陆婉君默默,片刻后开口:“姐姐,你知道的,这种事情不论如何,传去对我也不好。”
叶风荷一怔,想起了如今京城闹得沸沸扬扬的流言。
陆婉君看似逃出了镇国公府那个泥潭,避免了被流放岭南,可声名亦因那封御赐的和离书受到了极大的影响。人人都在议论她刻薄寡恩,只能同富贵不能共患难。

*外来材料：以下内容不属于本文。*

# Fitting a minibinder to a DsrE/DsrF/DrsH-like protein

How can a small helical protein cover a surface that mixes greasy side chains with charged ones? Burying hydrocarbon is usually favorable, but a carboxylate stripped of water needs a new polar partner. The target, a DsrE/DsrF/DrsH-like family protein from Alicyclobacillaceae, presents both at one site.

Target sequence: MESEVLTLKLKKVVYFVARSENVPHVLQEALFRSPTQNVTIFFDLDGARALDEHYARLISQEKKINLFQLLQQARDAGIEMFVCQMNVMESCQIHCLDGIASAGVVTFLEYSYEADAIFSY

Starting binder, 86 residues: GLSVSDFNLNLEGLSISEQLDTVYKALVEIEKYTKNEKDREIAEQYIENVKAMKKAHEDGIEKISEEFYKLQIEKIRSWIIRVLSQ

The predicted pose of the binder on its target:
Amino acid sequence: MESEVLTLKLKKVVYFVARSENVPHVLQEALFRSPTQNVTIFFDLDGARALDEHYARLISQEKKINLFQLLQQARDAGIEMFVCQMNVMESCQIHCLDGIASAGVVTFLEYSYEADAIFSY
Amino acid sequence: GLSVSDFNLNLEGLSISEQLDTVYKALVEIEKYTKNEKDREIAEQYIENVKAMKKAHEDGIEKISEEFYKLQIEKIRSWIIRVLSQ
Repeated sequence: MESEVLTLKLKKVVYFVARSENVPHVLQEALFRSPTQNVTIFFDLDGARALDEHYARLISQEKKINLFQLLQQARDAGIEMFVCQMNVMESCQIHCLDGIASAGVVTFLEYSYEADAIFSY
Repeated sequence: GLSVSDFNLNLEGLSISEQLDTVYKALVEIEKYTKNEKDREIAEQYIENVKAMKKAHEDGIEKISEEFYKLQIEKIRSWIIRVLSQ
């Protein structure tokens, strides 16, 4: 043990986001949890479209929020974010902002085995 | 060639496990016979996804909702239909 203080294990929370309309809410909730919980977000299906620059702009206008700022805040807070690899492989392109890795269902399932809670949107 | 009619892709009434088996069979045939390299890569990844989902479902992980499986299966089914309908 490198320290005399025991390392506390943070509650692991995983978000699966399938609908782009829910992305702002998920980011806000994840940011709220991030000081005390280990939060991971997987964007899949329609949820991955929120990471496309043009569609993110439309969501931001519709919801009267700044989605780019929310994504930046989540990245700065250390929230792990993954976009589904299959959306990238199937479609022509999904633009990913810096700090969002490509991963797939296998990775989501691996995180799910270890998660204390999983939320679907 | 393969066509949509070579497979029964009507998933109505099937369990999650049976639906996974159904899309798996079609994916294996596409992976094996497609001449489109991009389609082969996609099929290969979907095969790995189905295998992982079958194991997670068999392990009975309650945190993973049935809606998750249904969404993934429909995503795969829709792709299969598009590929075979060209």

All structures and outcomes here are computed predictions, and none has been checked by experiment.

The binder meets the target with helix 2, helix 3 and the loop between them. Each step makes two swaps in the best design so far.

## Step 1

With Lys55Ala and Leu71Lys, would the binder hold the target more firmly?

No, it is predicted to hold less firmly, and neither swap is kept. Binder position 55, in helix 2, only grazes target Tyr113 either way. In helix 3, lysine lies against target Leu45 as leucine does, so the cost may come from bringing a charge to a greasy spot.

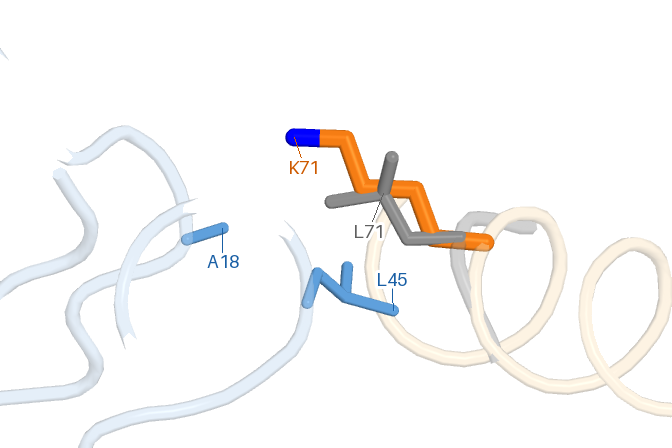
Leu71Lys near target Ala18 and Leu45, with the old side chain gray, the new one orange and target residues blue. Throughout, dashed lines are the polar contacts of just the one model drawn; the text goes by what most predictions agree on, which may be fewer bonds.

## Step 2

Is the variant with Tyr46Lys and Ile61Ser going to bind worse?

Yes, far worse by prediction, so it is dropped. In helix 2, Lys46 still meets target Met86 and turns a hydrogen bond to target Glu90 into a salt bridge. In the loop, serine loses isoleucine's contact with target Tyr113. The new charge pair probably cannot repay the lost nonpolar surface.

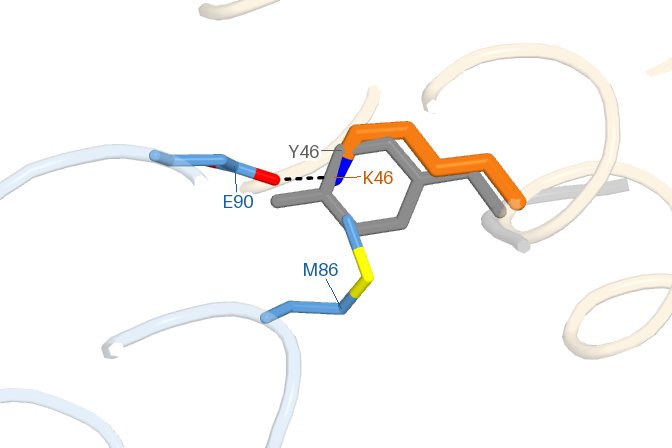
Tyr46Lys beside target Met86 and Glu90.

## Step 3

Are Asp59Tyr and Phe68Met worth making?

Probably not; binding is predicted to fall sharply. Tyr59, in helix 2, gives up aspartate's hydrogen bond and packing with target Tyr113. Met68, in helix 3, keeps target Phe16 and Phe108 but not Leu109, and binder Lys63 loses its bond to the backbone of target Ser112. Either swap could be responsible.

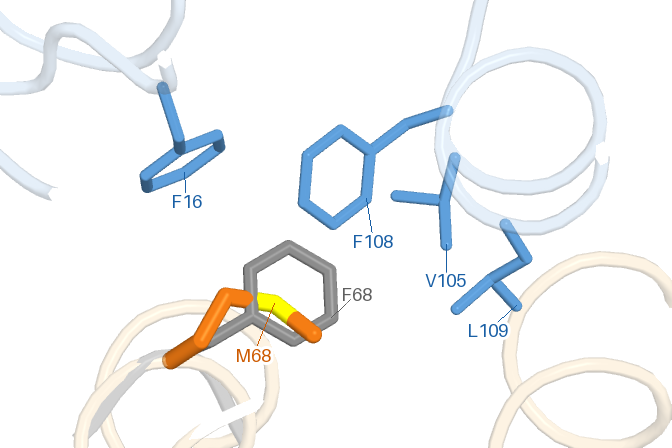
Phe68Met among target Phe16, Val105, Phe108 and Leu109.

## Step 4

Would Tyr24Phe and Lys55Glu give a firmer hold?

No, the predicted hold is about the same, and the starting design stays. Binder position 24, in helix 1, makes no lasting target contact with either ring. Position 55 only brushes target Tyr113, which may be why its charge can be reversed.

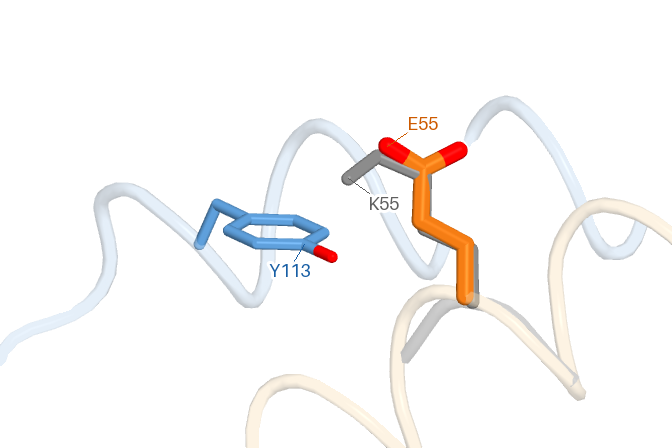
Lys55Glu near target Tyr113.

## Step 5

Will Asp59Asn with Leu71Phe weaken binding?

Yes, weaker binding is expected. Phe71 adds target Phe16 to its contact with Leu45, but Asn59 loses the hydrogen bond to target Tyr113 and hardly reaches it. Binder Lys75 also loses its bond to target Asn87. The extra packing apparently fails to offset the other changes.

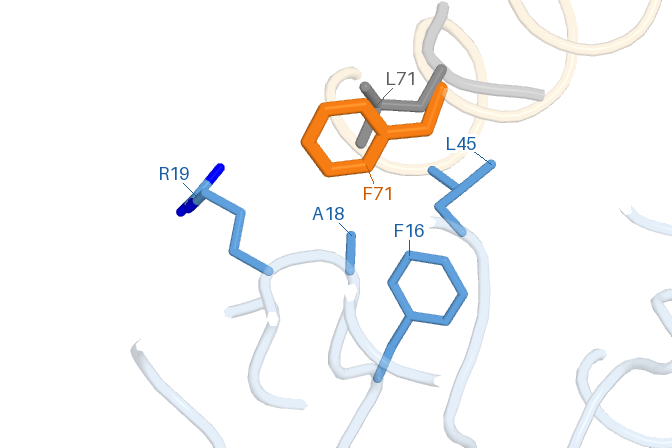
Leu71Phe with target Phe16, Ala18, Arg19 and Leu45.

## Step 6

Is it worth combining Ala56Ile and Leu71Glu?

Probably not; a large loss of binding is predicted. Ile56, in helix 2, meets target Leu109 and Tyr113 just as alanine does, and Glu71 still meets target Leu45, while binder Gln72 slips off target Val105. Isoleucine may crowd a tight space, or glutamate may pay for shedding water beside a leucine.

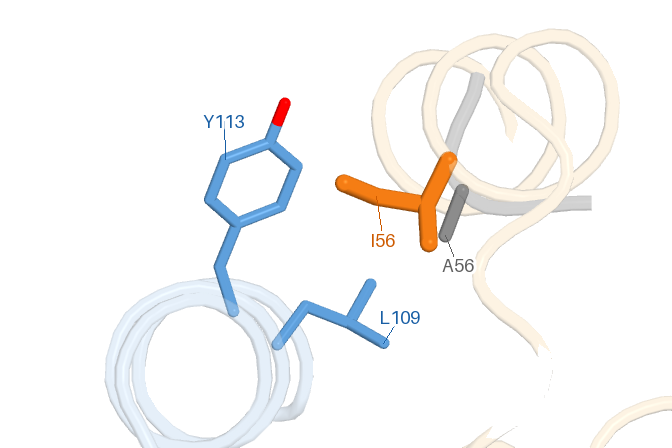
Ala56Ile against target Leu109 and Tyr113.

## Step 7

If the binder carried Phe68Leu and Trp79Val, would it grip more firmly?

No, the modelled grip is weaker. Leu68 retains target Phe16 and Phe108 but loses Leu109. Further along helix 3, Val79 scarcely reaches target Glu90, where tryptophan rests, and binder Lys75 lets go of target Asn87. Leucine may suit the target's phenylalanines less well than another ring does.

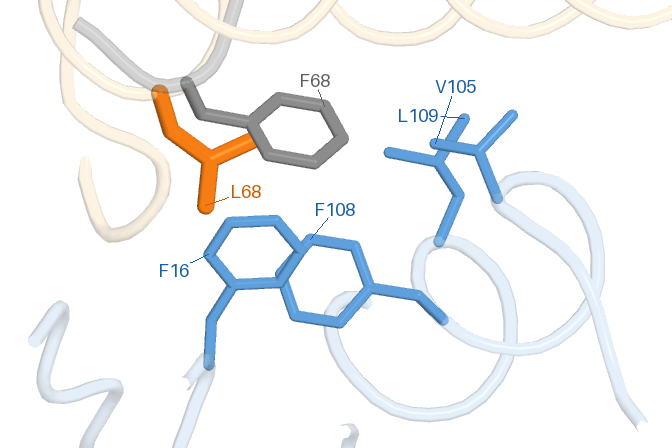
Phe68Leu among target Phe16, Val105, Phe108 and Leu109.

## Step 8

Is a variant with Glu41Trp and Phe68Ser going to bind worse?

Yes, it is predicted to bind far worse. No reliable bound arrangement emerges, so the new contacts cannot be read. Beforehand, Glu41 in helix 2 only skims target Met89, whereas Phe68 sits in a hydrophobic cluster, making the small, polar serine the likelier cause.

更难听的还是议论她无子,与镇国公季衍成婚五年无所出,家宅内又无通房小妾,悍妒和无子、无情无义,死死地扎在陆婉君身上。
更不要提贤王他……
想到这,叶风荷心下多了几分怜悯,“我知道了,你放心,这事有我。”
“多谢姐姐。”陆婉君从袖中拿出一个粉色小荷包,“姐姐,我现在没什么能拿得出手的,只剩这手绣工还算过得去。送给小郡主,当我私下的一份心意吧。”
荷包尺寸小巧,能装些小东西做成布玩具。还能用来装上驱虫的香草,放在孩子身边。一看就是用了心思做的。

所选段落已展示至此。